THE PROBLEM:
Among the records below, find the line that has "# Fitting a"; from there, give the lines again exactly, and stop after the line that has "16, 4: 097996592992959001001036993580292009".

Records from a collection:

****************************************

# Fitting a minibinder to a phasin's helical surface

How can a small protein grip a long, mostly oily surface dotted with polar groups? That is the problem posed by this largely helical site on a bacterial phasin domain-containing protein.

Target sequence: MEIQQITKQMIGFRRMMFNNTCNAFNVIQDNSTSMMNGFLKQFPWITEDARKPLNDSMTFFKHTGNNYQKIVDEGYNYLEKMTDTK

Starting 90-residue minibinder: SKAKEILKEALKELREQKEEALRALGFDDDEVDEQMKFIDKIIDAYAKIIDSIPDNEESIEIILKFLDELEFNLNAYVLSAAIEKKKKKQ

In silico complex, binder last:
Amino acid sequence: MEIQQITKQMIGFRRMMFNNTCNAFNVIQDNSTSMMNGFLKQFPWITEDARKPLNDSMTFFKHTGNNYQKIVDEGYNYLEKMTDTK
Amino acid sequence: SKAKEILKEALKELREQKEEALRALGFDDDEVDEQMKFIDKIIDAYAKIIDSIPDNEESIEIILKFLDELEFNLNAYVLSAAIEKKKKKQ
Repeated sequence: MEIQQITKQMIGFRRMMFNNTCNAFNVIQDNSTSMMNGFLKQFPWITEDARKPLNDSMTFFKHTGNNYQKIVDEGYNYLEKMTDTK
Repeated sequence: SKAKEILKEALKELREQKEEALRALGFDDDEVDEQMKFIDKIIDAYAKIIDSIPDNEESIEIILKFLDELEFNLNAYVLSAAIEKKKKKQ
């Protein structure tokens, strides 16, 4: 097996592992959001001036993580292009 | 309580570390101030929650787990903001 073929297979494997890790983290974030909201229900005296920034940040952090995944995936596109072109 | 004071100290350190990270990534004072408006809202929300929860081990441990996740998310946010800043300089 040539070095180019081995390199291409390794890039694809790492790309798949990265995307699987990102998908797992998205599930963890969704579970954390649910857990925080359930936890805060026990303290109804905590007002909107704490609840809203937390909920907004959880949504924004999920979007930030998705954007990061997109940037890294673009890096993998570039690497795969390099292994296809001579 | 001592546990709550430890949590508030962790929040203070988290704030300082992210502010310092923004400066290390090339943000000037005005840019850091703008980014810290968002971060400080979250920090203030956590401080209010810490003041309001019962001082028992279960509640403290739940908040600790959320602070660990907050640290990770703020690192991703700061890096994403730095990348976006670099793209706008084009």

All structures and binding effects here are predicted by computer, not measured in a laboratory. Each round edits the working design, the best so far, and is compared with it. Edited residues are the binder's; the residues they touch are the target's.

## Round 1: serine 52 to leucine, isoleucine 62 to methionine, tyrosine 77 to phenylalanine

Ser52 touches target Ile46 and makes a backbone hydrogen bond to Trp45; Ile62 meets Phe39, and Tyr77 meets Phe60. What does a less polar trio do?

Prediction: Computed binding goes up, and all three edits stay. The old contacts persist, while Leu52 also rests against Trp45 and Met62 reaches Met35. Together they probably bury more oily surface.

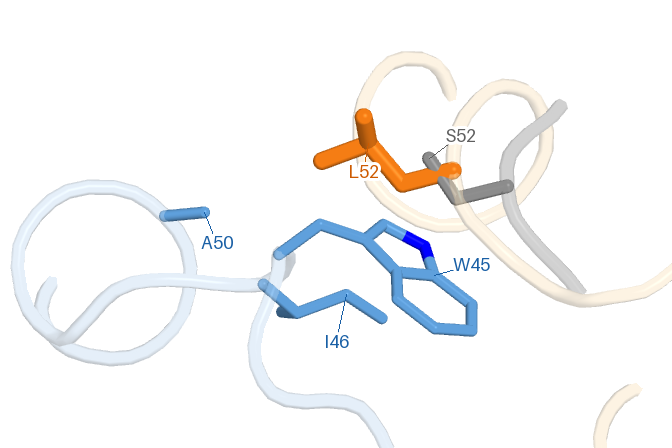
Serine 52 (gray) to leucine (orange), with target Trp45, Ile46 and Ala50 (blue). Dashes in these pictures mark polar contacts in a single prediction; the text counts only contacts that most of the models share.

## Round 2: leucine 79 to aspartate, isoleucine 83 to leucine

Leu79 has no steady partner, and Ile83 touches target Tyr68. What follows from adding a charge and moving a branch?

****************************************

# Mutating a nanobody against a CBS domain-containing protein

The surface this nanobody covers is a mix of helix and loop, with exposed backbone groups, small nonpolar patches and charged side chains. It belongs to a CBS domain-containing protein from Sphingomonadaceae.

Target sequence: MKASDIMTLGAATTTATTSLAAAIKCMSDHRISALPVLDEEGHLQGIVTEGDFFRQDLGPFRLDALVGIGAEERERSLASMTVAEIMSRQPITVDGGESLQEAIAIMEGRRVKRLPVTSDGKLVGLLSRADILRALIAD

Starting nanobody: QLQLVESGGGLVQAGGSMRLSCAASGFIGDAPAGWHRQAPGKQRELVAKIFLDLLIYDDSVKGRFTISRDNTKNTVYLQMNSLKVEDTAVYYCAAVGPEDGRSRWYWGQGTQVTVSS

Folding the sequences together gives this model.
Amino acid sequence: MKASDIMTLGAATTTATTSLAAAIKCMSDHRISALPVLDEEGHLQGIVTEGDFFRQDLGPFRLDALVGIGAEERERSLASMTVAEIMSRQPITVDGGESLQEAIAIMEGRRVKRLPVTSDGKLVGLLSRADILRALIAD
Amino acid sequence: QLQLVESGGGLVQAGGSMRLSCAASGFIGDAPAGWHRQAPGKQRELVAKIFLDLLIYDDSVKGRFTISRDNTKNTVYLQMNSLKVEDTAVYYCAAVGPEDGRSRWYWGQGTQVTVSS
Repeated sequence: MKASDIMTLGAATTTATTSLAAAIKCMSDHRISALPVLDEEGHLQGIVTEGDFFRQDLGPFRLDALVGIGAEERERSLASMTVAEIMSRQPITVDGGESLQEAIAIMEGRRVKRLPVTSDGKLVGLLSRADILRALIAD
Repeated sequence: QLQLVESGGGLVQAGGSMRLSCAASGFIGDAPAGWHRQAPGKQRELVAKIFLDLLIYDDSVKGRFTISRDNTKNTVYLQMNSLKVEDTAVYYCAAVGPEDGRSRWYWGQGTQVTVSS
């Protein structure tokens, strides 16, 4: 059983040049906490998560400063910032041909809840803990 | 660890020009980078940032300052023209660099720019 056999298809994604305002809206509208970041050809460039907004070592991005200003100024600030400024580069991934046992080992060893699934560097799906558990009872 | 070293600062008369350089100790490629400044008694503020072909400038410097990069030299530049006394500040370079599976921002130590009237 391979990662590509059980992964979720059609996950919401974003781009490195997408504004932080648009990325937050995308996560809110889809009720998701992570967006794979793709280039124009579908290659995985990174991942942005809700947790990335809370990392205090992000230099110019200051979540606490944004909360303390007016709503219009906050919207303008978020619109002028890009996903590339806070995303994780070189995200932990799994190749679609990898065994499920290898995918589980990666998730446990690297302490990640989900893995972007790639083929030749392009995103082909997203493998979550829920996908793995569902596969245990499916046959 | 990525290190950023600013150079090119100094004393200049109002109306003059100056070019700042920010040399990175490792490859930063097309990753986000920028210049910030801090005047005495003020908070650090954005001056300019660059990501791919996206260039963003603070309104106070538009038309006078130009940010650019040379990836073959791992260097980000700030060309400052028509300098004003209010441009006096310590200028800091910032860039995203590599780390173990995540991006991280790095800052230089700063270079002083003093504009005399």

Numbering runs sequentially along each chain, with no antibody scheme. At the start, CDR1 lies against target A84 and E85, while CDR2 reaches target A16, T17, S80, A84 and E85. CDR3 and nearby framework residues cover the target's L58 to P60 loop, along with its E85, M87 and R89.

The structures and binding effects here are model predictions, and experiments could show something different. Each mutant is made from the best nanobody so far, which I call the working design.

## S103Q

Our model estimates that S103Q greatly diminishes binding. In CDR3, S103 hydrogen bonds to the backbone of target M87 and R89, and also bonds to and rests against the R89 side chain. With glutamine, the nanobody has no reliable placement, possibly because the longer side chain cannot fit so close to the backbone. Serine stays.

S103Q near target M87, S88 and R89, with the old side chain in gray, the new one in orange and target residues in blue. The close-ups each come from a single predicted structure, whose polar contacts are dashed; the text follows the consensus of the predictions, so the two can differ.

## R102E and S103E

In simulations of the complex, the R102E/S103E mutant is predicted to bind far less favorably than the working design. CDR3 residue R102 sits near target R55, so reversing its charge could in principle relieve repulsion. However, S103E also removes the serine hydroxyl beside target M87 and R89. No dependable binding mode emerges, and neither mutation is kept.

****************************************

EXPECTED ANSWER:
# Fitting a minibinder to a phasin's helical surface

How can a small protein grip a long, mostly oily surface dotted with polar groups? That is the problem posed by this largely helical site on a bacterial phasin domain-containing protein.

Target sequence: MEIQQITKQMIGFRRMMFNNTCNAFNVIQDNSTSMMNGFLKQFPWITEDARKPLNDSMTFFKHTGNNYQKIVDEGYNYLEKMTDTK

Starting 90-residue minibinder: SKAKEILKEALKELREQKEEALRALGFDDDEVDEQMKFIDKIIDAYAKIIDSIPDNEESIEIILKFLDELEFNLNAYVLSAAIEKKKKKQ

In silico complex, binder last:
Amino acid sequence: MEIQQITKQMIGFRRMMFNNTCNAFNVIQDNSTSMMNGFLKQFPWITEDARKPLNDSMTFFKHTGNNYQKIVDEGYNYLEKMTDTK
Amino acid sequence: SKAKEILKEALKELREQKEEALRALGFDDDEVDEQMKFIDKIIDAYAKIIDSIPDNEESIEIILKFLDELEFNLNAYVLSAAIEKKKKKQ
Repeated sequence: MEIQQITKQMIGFRRMMFNNTCNAFNVIQDNSTSMMNGFLKQFPWITEDARKPLNDSMTFFKHTGNNYQKIVDEGYNYLEKMTDTK
Repeated sequence: SKAKEILKEALKELREQKEEALRALGFDDDEVDEQMKFIDKIIDAYAKIIDSIPDNEESIEIILKFLDELEFNLNAYVLSAAIEKKKKKQ
């Protein structure tokens, strides 16, 4: 097996592992959001001036993580292009 | 309580570390101030929650787990903001 073929297979494997890790983290974030909201229900005296920034940040952090995944995936596109072109 | 004071100290350190990270990534004072408006809202929300929860081990441990996740998310946010800043300089 040539070095180019081995390199291409390794890039694809790492790309798949990265995307699987990102998908797992998205599930963890969704579970954390649910857990925080359930936890805060026990303290109804905590007002909107704490609840809203937390909920907004959880949504924004999920979007930030998705954007990061997109940037890294673009890096993998570039690497795969390099292994296809001579 | 001592546990709550430890949590508030962790929040203070988290704030300082992210502010310092923004400066290390090339943000000037005005840019850091703008980014810290968002971060400080979250920090203030956590401080209010810490003041309001019962001082028992279960509640403290739940908040600790959320602070660990907050640290990770703020690192991703700061890096994403730095990348976006670099793209706008084009």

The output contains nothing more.